Em Guarabira, por exemplo, até este domingo, 19, não há registros de problemas mais sérios por conta das chuvas a exemplo de queda de prédios ou casas residenciais.
O nosso Corpo de Bombeiros, instalado no centro de Guarabira, desde sexta-feira intensifica o trabalho de vigilância e assistência aos bairros, zona rural e centro, na busca constante de solucionar problemas caso aconteçam, através do trabalho competente dos seus soldados heróis, procurando sanar as situações delicadas que venham a afligir a população guarabirense e de outros municípios sob sua atuação.
Na sexta-feira, como sempre acontece nos dias de invernadas mais fortes, o centro comercial de Guarabira, avenida dom Pedro II, antiga rua da Lagoa, foi invadida mais uma vez pelas águas que não encontram escoadouro suficiente para conduzi-las até o rio que corta a cidade, por exemplo.As futuras administrações municipais vão ter necessariamente que se debruçar sobre projeto que possa elucidar essa situação, sem dúvida alguma, pois não se concebe mais uma cidade do porte da nossa se deparando com tal dificuldade e causando transtornos a todos os que nela moram ou que a frequentem para solucionar suas dificuldades em termos de saúde, serviços, educação e comércio.
Outro cuidado precisa ser tomado com as árvores da espécie algaroba, cientificamente conhecidas como Prosopis Juliflora, que sempre causam desconforto à população e transeuntes, principalmente, pois as suas raízes não são profundas o suficiente para fixação no solo, enquanto as copas absorvem muita água e sob peso mais forte vêm ao chão quase sempre, podendo a qualquer momento ocasionar acidentes de proporções consideráveis. O seu tamanho sempre é variável entre 10 e 20 metros e se adéqua muito bem a terrenos salobros.A espécie foi introduzida no país e se adaptou satisfatoriamente Caatinga, se transformando nos períodos de grandes estiagens em alimento para os rebanhos, enquanto as suas flores são apreciadas por insetos e particularmente pelas abelhas.

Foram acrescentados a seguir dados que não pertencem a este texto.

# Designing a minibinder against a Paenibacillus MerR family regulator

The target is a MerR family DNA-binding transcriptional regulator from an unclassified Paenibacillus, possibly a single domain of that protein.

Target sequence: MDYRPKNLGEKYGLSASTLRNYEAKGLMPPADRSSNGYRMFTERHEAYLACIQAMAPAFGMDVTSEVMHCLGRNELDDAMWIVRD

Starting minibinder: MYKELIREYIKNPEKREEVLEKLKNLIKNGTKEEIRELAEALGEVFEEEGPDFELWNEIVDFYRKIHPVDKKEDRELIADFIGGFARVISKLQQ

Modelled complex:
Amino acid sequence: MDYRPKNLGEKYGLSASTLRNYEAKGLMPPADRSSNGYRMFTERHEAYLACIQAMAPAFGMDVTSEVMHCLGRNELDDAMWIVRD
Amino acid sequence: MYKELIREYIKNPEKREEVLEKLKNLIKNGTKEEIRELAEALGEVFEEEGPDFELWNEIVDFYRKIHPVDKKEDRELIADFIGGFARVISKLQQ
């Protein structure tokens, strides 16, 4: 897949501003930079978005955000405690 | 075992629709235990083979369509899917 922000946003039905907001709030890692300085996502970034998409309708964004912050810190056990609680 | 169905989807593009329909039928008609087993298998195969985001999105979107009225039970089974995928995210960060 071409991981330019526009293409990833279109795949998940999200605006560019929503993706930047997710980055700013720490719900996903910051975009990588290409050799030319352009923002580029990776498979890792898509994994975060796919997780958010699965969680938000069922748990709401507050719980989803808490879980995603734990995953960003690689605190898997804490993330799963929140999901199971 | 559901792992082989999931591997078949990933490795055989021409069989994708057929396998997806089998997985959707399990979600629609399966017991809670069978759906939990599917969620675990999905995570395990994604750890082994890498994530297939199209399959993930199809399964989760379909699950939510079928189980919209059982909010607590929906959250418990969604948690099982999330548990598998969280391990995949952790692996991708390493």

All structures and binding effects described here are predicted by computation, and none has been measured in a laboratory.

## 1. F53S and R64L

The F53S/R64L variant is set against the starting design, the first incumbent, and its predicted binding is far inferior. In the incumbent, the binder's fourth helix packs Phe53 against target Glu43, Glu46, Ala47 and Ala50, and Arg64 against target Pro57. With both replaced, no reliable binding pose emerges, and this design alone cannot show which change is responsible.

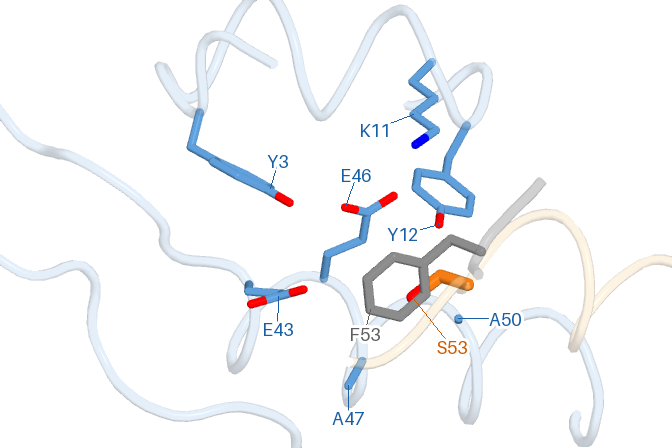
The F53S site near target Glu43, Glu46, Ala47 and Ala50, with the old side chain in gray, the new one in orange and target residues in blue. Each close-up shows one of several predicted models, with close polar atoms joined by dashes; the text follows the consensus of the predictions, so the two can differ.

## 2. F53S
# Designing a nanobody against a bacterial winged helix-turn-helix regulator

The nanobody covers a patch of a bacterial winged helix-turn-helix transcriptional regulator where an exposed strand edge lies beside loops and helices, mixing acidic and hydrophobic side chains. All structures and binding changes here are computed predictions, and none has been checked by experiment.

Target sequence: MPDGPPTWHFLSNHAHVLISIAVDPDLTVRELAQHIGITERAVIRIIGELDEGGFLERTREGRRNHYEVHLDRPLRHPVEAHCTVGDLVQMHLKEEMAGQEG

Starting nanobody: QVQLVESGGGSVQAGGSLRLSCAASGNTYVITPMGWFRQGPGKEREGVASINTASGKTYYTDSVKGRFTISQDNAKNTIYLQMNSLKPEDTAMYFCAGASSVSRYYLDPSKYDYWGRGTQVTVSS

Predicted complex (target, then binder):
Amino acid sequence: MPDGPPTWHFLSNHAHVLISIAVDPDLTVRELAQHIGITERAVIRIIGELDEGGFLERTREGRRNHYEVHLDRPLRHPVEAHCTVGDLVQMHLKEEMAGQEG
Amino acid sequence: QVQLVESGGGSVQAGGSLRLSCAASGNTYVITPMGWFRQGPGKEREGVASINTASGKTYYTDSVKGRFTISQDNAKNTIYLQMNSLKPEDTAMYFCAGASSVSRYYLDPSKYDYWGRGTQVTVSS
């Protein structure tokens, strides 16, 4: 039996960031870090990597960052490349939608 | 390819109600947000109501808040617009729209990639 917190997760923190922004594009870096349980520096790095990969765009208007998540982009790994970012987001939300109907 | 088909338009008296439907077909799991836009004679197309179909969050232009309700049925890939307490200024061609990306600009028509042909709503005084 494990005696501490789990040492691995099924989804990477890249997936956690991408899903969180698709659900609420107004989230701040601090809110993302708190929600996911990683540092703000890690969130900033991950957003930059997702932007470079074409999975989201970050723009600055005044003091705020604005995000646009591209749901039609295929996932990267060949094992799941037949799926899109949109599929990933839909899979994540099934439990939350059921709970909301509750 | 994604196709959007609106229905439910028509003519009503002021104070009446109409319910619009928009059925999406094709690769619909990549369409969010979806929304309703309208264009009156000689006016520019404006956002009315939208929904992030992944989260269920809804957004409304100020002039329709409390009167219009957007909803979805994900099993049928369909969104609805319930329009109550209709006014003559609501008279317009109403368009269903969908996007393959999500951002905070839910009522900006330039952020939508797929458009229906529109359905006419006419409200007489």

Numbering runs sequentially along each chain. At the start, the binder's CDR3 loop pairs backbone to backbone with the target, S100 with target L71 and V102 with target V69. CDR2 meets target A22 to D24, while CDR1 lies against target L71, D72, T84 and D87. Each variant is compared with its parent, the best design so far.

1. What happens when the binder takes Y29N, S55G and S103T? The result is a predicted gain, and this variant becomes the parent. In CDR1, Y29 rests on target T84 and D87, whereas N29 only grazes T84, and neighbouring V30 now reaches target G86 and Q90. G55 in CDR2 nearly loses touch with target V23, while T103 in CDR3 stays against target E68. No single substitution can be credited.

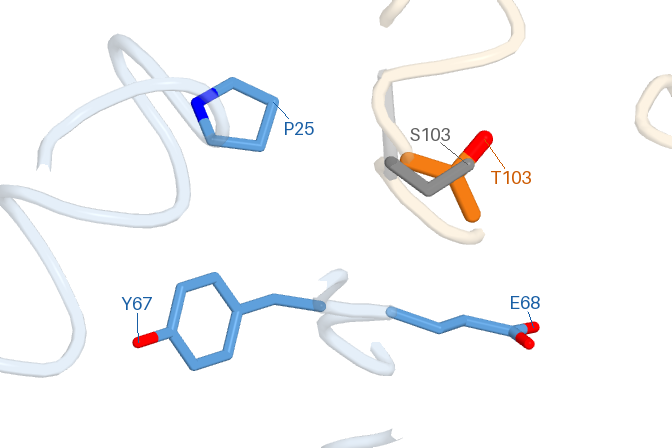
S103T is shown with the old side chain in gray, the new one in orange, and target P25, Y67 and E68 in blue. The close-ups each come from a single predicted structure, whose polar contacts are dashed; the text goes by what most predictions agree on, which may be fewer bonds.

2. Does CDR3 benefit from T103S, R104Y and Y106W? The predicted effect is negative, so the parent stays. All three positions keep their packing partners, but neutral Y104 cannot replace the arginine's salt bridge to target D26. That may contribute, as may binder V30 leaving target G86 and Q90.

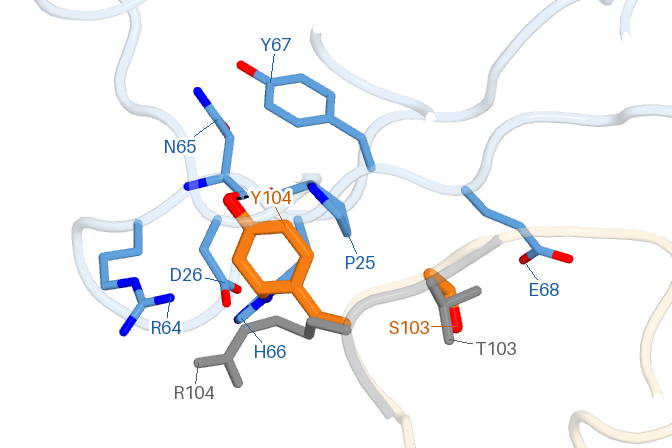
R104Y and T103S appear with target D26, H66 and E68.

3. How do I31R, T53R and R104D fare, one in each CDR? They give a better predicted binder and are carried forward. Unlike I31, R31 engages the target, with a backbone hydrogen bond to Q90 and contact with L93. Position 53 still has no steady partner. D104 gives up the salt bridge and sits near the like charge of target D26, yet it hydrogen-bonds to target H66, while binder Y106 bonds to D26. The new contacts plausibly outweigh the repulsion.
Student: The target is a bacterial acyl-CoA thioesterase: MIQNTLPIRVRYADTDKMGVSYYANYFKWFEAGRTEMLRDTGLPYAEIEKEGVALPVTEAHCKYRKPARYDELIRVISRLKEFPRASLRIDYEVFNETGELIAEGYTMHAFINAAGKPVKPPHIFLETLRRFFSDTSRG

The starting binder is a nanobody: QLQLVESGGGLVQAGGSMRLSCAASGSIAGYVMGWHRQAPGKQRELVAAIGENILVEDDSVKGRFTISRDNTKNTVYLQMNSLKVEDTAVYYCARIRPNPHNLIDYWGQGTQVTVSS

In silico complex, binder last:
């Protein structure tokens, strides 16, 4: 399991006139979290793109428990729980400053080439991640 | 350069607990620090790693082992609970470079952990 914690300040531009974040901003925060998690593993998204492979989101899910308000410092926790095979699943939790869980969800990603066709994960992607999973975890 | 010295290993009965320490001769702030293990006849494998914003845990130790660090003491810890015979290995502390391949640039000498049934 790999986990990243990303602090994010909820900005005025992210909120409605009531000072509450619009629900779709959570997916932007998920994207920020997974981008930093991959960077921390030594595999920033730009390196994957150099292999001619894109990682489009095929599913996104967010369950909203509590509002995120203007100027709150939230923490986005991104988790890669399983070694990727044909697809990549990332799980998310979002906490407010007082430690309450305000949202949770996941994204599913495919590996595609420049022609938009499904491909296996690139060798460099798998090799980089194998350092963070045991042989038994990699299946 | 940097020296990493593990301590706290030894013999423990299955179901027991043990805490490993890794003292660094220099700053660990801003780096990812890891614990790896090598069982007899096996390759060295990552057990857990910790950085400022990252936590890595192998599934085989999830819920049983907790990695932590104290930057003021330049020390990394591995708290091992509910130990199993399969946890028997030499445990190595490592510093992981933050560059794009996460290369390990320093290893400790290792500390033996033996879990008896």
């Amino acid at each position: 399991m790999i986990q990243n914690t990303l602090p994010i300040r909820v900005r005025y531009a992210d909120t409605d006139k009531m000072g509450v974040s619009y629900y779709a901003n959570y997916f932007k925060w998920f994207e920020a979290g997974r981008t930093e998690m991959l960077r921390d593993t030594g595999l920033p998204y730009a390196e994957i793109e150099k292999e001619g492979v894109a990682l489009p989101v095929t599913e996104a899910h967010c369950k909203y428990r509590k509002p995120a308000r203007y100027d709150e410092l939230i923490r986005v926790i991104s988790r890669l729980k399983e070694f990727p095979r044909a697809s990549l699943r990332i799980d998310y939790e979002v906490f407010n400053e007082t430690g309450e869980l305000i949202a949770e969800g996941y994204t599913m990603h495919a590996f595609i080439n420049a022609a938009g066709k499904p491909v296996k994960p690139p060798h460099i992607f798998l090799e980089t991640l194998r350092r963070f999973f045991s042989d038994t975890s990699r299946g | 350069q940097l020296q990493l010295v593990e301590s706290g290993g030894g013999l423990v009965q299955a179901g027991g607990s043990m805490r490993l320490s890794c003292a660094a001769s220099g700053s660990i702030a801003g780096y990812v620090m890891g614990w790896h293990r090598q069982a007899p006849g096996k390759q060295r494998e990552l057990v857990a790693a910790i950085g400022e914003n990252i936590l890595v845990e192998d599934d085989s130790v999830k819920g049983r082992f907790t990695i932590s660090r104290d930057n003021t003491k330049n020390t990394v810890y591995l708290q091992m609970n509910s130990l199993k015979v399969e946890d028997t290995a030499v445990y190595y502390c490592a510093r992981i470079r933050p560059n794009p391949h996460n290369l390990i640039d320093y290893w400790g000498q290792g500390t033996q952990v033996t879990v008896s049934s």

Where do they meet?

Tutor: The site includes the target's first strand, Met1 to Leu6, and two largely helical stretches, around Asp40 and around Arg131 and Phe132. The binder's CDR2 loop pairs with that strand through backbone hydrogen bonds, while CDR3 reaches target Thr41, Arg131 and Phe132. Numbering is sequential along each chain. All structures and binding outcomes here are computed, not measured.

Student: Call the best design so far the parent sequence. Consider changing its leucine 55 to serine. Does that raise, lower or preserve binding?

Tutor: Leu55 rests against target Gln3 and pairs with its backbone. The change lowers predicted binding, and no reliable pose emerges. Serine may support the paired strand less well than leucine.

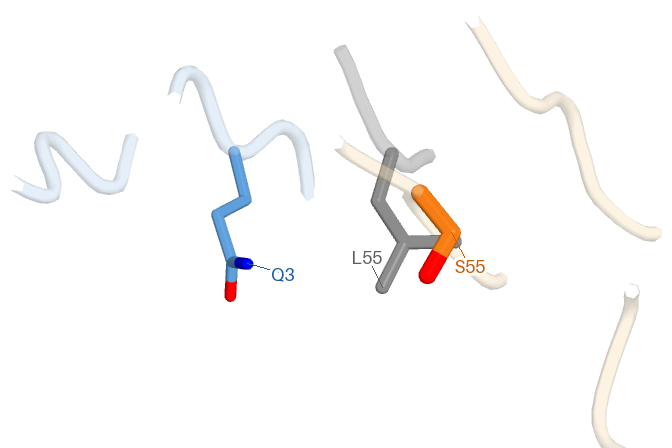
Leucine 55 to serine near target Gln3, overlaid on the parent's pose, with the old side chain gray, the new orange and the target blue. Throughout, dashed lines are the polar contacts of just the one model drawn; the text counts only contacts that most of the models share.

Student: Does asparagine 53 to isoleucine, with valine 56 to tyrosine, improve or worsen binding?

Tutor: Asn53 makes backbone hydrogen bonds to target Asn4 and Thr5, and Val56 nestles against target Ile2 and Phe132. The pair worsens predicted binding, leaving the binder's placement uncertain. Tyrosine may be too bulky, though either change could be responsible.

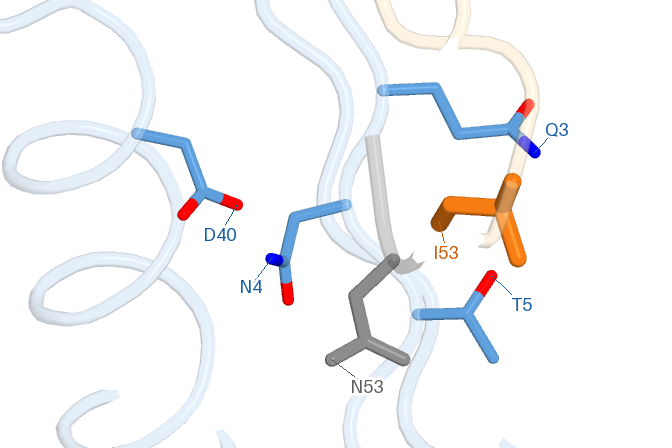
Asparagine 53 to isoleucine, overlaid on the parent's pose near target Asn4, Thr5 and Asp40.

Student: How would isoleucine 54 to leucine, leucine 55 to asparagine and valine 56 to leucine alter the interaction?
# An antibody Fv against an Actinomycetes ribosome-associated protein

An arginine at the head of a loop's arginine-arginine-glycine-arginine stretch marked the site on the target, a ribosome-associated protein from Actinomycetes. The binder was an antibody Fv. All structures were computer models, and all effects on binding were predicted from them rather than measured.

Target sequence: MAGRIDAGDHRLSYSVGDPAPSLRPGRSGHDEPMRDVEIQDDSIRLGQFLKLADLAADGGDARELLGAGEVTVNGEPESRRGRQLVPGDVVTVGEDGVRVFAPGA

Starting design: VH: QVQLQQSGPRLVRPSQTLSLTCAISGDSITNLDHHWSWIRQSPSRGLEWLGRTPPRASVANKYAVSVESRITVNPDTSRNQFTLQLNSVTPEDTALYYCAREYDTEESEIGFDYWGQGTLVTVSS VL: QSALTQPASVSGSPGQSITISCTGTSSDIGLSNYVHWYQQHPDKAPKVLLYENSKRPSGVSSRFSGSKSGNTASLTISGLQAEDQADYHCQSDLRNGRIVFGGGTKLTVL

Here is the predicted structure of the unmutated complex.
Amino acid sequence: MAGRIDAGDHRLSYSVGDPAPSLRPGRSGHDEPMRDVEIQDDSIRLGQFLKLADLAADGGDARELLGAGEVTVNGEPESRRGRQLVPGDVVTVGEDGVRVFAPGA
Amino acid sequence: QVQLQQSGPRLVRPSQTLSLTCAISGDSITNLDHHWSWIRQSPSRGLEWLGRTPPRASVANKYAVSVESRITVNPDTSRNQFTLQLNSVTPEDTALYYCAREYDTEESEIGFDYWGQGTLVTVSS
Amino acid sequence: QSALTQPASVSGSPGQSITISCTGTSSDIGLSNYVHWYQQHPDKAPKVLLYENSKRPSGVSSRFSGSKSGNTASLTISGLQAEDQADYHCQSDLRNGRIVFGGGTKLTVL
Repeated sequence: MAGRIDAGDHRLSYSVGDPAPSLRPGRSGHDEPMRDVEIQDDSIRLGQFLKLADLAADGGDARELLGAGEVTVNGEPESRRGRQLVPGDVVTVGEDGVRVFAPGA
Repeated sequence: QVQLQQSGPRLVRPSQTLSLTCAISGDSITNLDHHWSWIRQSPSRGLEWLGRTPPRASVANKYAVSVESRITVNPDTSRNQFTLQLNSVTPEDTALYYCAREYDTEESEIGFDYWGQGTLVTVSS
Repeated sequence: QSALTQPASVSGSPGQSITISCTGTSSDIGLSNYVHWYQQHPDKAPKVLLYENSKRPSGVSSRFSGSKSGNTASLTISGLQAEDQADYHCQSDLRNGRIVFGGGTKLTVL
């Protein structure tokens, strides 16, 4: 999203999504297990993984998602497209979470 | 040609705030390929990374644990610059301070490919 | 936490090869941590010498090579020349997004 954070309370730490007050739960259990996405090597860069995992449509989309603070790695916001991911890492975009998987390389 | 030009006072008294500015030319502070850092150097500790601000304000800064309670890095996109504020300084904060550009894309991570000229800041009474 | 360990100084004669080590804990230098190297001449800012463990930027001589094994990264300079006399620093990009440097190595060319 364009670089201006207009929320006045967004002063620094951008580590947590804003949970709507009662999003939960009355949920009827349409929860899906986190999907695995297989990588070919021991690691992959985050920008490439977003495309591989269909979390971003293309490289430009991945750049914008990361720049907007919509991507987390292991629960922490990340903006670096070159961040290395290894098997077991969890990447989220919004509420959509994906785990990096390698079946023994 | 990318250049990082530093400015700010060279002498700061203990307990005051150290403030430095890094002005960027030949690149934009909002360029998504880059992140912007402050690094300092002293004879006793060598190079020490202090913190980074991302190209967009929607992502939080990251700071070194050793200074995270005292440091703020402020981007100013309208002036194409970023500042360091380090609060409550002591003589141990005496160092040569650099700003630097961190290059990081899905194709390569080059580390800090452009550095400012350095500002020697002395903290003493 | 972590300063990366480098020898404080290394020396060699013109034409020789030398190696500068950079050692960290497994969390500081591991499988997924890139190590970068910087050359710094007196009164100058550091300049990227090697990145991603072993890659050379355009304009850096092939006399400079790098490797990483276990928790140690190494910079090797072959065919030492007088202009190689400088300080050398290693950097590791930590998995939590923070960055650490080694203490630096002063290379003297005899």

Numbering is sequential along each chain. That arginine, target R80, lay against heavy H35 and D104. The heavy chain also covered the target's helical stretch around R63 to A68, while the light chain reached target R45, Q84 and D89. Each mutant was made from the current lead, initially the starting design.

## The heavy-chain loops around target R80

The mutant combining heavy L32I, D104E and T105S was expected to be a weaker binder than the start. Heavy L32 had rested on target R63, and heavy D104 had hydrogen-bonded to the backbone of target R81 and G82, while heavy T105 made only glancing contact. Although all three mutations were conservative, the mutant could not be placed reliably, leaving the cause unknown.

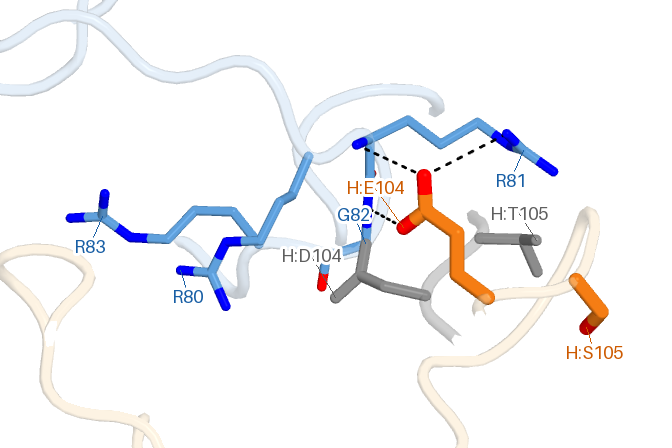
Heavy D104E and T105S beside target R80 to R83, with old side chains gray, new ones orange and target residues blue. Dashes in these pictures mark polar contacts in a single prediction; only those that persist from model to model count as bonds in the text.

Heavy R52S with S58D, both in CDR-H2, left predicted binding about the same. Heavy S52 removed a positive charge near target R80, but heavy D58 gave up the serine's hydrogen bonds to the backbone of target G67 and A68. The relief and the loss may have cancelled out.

Quando a prefeitura realiza a sua poda, geralmente antes do período invernoso, sempre recebe críticas por parte da população porque as árvores são muito desgalhadas, chamando a atenção, é claro. E quando não é feito esse trabalho, no período invernoso recebe água das chuvas, acumulando uma boa parte e como as suas raízes são rasas, caem facilmente, principalmente se há ventanias.
Talvez, no futuro, substituí-las seja uma melhor opção. Que as novas administrações futuras, façam as renovações necessárias ao desenvolvimento da urbe.